Repercussão do caso da mulher da mansão abandonada joga luz sobre o problema no Brasil: quase 2.000 pessoas foram resgatadas de escravidão contemporânea em 2021. Ela muitas vezes está muito próxima de nós e não identificamos
O caso de Margarida Bonetti, moradora de uma mansão abandonada em Higienópolis, bairro nobre de São Paulo, processada por agredir uma funcionária e mantê-la em condições análogas às de escravidão quando vivia nos Estados Unidos, jogou luz sobre um problema ainda recorrente no Brasil.

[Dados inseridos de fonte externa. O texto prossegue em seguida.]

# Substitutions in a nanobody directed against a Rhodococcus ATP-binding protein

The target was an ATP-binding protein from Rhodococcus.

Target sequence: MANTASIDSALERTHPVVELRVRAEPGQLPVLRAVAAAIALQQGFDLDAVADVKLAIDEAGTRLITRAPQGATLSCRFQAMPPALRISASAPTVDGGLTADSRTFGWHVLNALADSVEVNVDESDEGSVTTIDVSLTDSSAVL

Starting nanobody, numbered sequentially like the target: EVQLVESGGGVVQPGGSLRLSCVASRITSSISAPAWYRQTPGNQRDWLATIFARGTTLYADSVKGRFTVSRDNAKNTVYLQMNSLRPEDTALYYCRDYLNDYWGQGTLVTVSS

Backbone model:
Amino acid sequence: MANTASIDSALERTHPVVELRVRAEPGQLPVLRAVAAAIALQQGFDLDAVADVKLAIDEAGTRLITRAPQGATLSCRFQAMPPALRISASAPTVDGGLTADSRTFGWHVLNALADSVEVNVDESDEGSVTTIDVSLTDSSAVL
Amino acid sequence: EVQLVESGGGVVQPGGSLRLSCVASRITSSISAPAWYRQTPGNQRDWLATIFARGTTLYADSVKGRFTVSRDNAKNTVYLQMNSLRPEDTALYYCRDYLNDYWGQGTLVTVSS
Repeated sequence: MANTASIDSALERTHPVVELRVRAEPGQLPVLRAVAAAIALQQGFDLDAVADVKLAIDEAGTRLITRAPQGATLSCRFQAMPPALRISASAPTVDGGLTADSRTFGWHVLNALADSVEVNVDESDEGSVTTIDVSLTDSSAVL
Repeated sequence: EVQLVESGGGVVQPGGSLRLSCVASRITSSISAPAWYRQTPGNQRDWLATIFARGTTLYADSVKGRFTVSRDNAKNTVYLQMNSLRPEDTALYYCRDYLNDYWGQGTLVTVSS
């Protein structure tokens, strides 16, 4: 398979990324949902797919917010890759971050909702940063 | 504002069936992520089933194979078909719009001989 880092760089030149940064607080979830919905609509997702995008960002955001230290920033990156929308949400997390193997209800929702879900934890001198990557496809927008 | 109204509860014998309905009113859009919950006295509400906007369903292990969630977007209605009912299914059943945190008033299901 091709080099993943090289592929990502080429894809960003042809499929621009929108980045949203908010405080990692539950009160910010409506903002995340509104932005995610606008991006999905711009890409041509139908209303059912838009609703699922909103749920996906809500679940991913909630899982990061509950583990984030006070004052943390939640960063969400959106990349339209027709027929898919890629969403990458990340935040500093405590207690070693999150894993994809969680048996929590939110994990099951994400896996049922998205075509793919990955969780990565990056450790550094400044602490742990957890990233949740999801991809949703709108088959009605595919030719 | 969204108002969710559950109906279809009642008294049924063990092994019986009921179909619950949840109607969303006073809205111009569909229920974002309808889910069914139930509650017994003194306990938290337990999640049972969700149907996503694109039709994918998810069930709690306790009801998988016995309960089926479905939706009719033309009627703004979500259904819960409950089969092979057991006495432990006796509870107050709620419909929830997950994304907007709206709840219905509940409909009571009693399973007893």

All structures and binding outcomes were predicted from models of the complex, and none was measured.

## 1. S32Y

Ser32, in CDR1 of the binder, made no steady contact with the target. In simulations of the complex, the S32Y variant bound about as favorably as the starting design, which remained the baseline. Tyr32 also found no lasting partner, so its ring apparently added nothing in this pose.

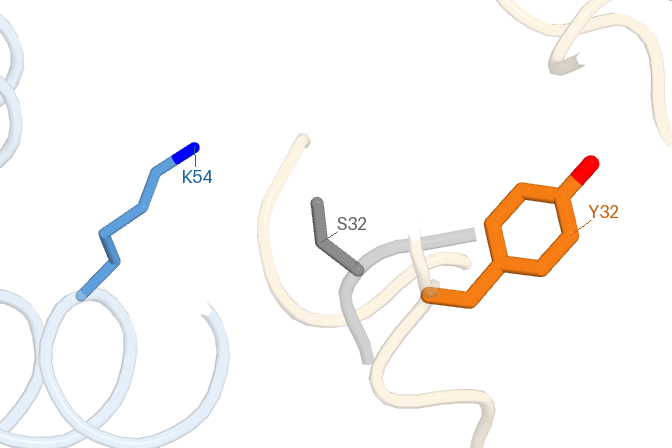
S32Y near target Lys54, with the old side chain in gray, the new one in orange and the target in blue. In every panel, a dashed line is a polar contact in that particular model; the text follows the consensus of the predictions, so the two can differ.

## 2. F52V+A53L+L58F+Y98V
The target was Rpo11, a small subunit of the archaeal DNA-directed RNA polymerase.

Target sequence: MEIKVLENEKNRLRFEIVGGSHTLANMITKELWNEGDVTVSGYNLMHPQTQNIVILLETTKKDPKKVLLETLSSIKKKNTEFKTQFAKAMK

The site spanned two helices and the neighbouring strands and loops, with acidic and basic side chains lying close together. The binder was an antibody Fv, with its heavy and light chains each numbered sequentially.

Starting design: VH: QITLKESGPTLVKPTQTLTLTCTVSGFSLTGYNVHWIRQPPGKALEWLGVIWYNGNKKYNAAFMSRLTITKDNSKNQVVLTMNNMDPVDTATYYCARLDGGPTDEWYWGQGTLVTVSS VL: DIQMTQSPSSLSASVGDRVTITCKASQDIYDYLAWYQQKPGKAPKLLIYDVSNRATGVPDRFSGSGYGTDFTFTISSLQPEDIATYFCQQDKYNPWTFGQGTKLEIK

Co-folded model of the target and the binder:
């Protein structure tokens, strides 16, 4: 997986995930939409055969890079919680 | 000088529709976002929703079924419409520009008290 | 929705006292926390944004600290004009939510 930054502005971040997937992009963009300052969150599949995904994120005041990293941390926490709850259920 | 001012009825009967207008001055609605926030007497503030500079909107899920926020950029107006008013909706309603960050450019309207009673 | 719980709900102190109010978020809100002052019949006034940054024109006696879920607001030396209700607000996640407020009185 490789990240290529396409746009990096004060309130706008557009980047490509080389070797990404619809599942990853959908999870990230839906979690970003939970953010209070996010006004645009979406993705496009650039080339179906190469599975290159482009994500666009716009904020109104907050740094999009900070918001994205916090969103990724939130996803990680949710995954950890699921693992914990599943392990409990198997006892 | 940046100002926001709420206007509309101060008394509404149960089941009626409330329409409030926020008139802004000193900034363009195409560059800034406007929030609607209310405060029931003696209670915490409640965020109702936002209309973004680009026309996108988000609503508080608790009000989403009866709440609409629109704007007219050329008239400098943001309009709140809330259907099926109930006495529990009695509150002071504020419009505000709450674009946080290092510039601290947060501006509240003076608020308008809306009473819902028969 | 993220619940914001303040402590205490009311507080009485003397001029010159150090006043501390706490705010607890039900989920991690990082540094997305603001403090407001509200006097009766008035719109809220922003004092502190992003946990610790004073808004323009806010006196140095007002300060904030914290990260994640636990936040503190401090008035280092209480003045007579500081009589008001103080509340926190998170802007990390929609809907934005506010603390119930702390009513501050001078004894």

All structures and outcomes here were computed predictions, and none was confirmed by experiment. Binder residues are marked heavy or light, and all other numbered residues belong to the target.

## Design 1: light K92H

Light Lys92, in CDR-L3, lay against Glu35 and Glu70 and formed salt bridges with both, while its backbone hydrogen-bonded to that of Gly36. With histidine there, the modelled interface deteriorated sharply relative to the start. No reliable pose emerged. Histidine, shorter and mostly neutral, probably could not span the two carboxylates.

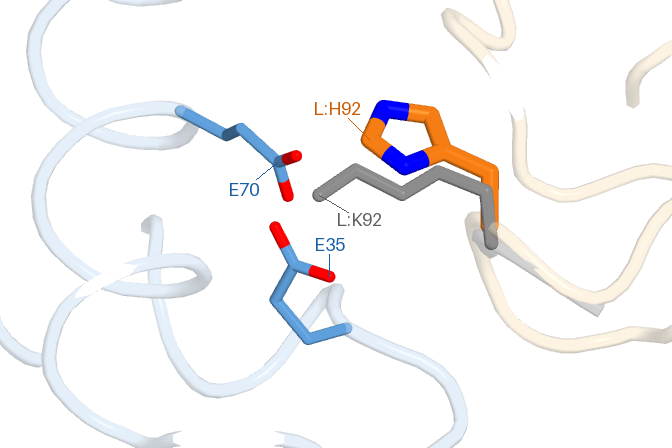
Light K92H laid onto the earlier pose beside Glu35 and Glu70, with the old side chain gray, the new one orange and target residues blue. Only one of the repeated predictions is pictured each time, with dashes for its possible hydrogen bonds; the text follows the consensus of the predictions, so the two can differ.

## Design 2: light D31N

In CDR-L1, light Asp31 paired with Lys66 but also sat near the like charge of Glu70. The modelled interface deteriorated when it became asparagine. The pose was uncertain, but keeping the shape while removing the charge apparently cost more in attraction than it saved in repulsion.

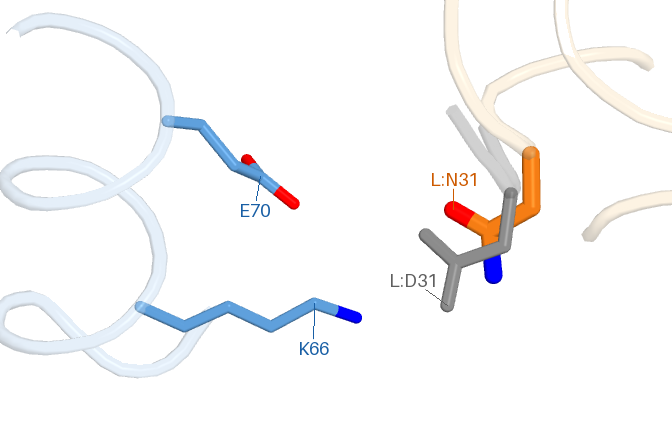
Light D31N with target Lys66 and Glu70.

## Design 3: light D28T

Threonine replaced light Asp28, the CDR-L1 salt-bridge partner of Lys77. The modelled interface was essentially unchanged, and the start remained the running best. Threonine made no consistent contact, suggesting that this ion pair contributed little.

Somente no ano passado, operações resgataram 1.937 trabalhadores em condições análogas às de escravos no país, segundo dados da Subsecretaria de Inspeção do Trabalho, do Ministério do Trabalho e Previdência.
O trabalho análogo à escravidão moderna pode ser identificado por qualquer pessoa e tem as seguintes características:
– Trabalho forçado (indivíduo submetido a exploração, sem poder deixar o local por conta de dívidas ou ameaças);
– Jornada exaustiva (horas diárias ou dias por semana desgastantes, que põem em risco a saúde do trabalhador ou trabalhadora);
– Servidão por dívida (trabalho para pagar dívidas ilegais que “prendem” o trabalhador à atividade);
– Condições degradantes (elementos que indicam a precariedade do trabalho: alojamento insalubre, alimentação de baixa qualidade, maus-tratos, ausência de assistência médica, saneamento básico e água potável).
A denúncia de um caso de trabalho escravo pode ser realizada pelo Disque 100. A notificação do Ministério Público do Trabalho pode ser feita pelo MPT Pardal, aplicativo disponível nos sistemas Android e iOS. A Detrae, divisão do governo federal, recebe denúncias por meio deste link.
Mulher da casa abandonada
O caso de Margarida Bonetti ganhou notoriedade nas últimas semanas devido a um podcast do jornal Folha de São Paulo sobre o caso. A empregada de Margarida e do marido dela, Renê Bonetti, era obrigada a viver em um porão, que não tinha banheiro nem janelas, e carregava baldes de água para tomar banho, segundo a denúncia. As agressões físicas contra ela eram constantes, revela o processo.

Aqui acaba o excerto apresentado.